_Data provided_
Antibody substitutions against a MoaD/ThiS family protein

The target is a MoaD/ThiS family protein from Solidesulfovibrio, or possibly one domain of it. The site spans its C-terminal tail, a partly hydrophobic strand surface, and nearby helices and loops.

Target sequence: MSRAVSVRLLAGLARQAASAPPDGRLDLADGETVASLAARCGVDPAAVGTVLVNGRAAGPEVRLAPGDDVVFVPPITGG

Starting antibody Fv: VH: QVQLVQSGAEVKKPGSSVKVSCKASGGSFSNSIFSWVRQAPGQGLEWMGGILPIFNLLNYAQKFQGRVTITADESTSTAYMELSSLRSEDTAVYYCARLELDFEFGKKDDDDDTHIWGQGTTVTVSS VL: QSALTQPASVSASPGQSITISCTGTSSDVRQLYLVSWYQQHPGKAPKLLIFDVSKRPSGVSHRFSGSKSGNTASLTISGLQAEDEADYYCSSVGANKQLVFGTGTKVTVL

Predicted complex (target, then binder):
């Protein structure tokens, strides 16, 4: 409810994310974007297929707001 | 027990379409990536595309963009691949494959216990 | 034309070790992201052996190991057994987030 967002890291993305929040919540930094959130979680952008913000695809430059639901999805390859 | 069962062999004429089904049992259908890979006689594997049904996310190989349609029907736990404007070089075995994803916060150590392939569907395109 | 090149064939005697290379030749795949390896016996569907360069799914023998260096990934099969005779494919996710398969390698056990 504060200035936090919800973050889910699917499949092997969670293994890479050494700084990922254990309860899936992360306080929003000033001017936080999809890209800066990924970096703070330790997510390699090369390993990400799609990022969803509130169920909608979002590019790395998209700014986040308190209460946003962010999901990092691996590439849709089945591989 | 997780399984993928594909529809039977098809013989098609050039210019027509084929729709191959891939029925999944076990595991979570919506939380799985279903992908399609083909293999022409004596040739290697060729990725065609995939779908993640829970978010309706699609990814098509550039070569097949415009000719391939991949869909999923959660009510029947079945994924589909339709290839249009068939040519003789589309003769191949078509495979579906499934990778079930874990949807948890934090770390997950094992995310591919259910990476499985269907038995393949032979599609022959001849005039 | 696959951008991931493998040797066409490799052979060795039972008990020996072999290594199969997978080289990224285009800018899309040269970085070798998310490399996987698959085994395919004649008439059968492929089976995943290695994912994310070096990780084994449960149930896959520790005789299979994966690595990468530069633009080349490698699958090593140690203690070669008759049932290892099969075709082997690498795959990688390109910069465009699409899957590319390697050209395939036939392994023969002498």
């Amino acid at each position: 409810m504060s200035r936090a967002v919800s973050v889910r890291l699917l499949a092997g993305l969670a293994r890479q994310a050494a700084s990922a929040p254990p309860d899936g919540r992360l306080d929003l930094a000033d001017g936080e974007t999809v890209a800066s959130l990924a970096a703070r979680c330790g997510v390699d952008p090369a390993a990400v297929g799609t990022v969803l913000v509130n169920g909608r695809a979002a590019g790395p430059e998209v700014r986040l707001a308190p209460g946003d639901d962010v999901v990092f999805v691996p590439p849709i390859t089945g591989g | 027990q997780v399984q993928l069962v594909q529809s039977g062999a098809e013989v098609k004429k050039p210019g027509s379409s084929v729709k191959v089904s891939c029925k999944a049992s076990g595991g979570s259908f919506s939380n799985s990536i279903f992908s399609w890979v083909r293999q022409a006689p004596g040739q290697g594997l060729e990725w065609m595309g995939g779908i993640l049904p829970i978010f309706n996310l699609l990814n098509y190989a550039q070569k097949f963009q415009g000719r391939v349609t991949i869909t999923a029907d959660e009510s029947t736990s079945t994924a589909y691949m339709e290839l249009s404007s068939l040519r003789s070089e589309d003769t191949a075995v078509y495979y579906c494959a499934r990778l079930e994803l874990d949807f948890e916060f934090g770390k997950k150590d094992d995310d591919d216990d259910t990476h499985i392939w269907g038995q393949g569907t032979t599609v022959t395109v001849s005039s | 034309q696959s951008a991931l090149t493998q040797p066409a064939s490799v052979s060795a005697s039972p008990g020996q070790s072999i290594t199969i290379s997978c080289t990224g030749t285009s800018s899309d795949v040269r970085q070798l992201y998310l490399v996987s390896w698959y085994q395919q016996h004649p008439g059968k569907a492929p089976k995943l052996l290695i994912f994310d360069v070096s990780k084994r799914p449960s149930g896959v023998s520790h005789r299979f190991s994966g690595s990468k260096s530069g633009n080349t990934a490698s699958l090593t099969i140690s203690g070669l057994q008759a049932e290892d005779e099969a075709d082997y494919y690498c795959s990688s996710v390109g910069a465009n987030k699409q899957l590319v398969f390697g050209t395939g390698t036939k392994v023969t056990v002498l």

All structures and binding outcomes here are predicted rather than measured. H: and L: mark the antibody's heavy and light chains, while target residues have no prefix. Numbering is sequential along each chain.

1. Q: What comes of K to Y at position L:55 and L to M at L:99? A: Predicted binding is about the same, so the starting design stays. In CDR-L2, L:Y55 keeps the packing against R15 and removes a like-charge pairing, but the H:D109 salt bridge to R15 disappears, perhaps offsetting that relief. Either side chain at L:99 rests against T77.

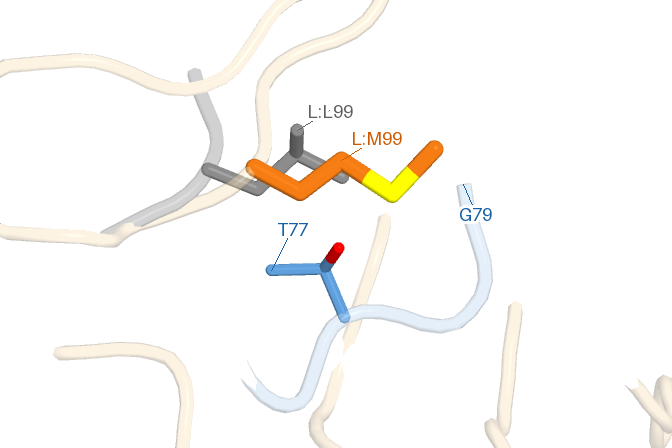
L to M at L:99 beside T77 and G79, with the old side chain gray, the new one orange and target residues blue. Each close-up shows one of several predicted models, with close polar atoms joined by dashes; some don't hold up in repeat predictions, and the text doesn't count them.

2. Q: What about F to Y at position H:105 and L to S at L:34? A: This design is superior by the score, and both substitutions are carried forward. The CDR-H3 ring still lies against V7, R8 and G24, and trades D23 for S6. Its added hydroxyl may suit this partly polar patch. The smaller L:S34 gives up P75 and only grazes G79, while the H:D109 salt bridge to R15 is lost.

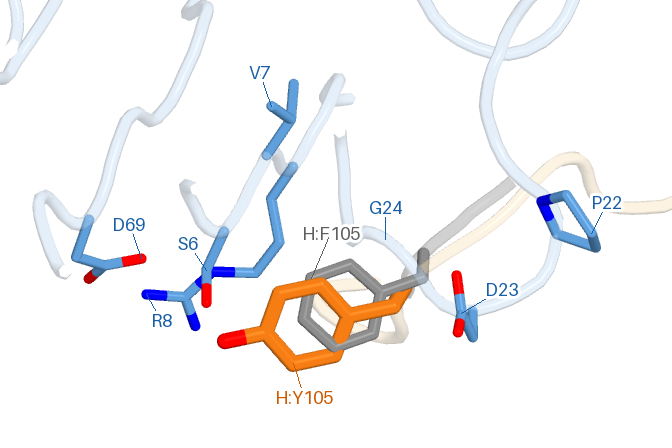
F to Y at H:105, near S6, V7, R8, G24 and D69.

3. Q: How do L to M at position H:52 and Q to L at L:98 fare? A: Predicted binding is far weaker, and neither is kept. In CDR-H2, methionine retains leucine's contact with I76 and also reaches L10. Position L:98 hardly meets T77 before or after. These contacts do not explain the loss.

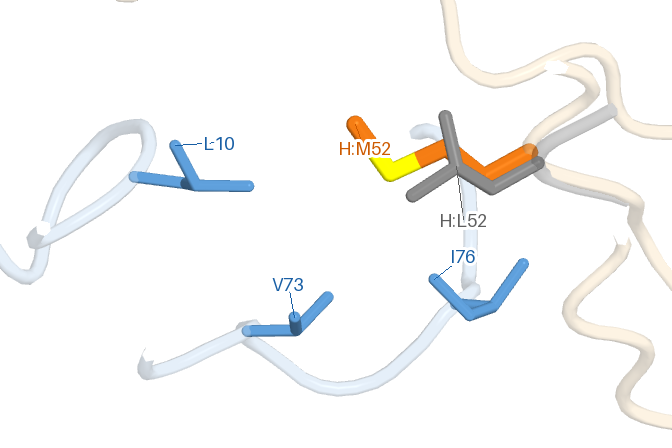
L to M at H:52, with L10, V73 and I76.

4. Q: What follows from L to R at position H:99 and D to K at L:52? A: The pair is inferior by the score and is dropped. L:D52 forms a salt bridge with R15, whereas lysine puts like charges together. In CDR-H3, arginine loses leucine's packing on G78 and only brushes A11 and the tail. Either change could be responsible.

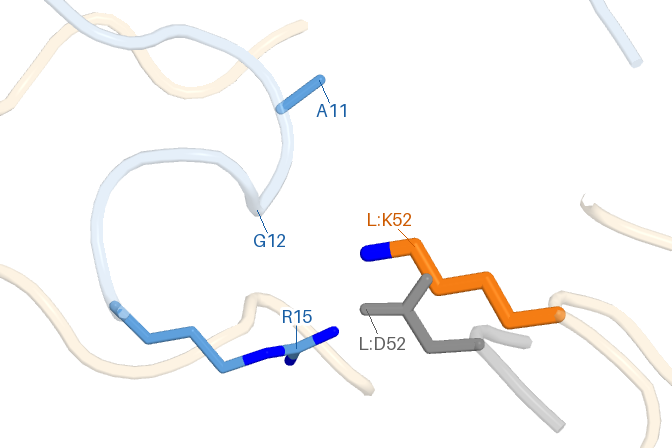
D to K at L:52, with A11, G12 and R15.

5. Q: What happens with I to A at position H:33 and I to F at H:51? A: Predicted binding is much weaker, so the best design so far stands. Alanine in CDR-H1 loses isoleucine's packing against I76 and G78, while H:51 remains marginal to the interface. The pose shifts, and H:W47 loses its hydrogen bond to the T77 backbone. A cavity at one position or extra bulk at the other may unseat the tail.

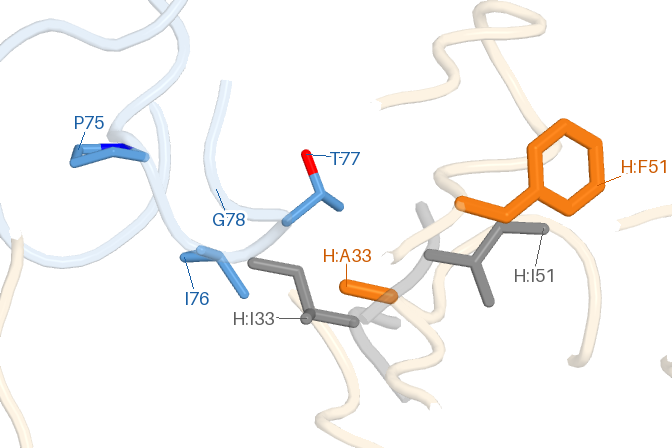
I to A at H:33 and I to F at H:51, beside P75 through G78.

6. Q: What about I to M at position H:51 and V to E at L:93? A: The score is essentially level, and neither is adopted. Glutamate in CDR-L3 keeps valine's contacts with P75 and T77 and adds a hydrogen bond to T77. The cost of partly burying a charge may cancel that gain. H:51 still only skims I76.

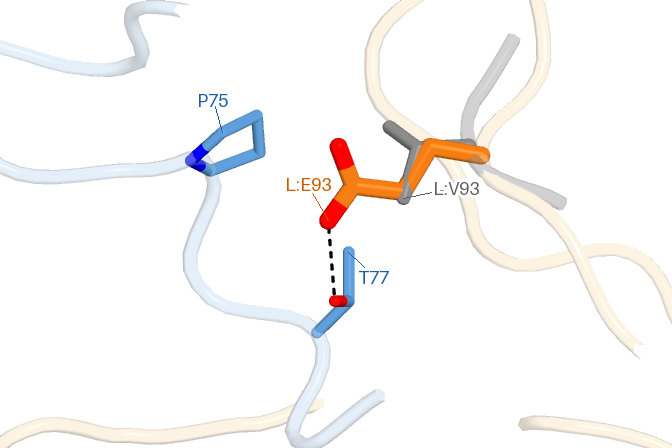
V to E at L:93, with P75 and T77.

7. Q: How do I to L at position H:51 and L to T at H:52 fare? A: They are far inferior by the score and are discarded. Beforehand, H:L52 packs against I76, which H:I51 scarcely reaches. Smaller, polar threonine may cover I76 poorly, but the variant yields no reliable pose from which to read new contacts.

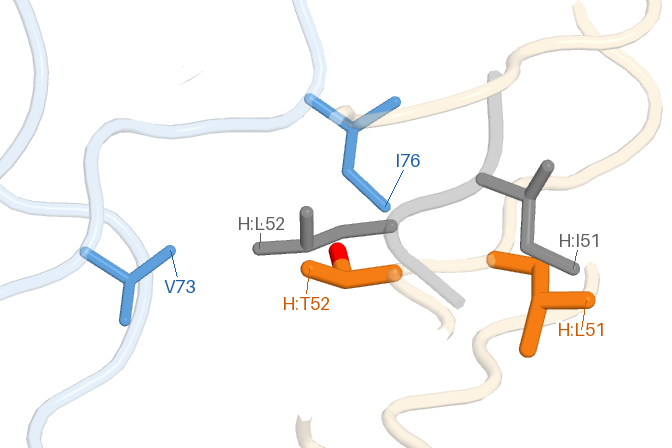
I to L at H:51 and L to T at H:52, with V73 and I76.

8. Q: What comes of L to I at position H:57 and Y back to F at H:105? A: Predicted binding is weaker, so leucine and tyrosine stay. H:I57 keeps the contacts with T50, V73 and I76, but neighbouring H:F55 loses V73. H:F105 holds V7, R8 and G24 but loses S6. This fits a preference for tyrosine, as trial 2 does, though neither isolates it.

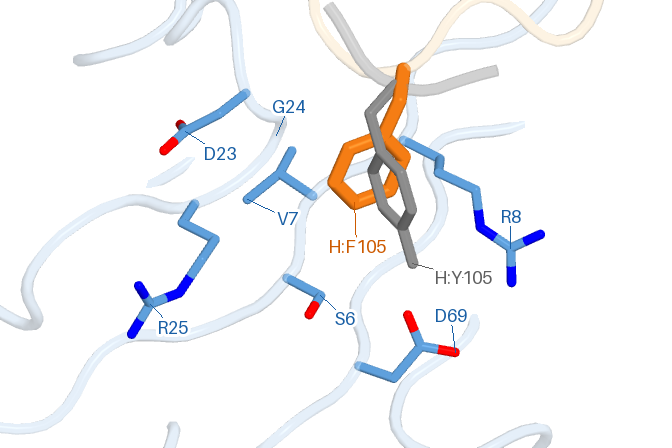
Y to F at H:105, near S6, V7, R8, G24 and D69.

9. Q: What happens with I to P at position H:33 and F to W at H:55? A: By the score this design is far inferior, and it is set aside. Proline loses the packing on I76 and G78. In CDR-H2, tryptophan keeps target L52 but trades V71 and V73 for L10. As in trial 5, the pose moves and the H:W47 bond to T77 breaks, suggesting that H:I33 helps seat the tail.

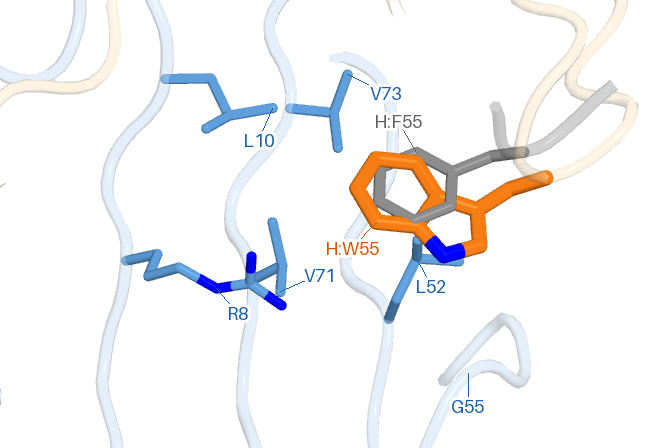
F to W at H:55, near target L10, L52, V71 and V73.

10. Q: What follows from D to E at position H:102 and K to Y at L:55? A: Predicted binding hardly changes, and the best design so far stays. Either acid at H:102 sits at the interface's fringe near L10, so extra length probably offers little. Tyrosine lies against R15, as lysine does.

_Instructions for the task_
Line for line, output the entries above from the line with "L to M at L:99 beside" to the line with "F to Y at H:105, near", both included, and nothing more. Skip pictures.

_Response_
L to M at L:99 beside T77 and G79, with the old side chain gray, the new one orange and target residues blue. Each close-up shows one of several predicted models, with close polar atoms joined by dashes; some don't hold up in repeat predictions, and the text doesn't count them.

2. Q: What about F to Y at position H:105 and L to S at L:34? A: This design is superior by the score, and both substitutions are carried forward. The CDR-H3 ring still lies against V7, R8 and G24, and trades D23 for S6. Its added hydroxyl may suit this partly polar patch. The smaller L:S34 gives up P75 and only grazes G79, while the H:D109 salt bridge to R15 is lost.

F to Y at H:105, near S6, V7, R8, G24 and D69.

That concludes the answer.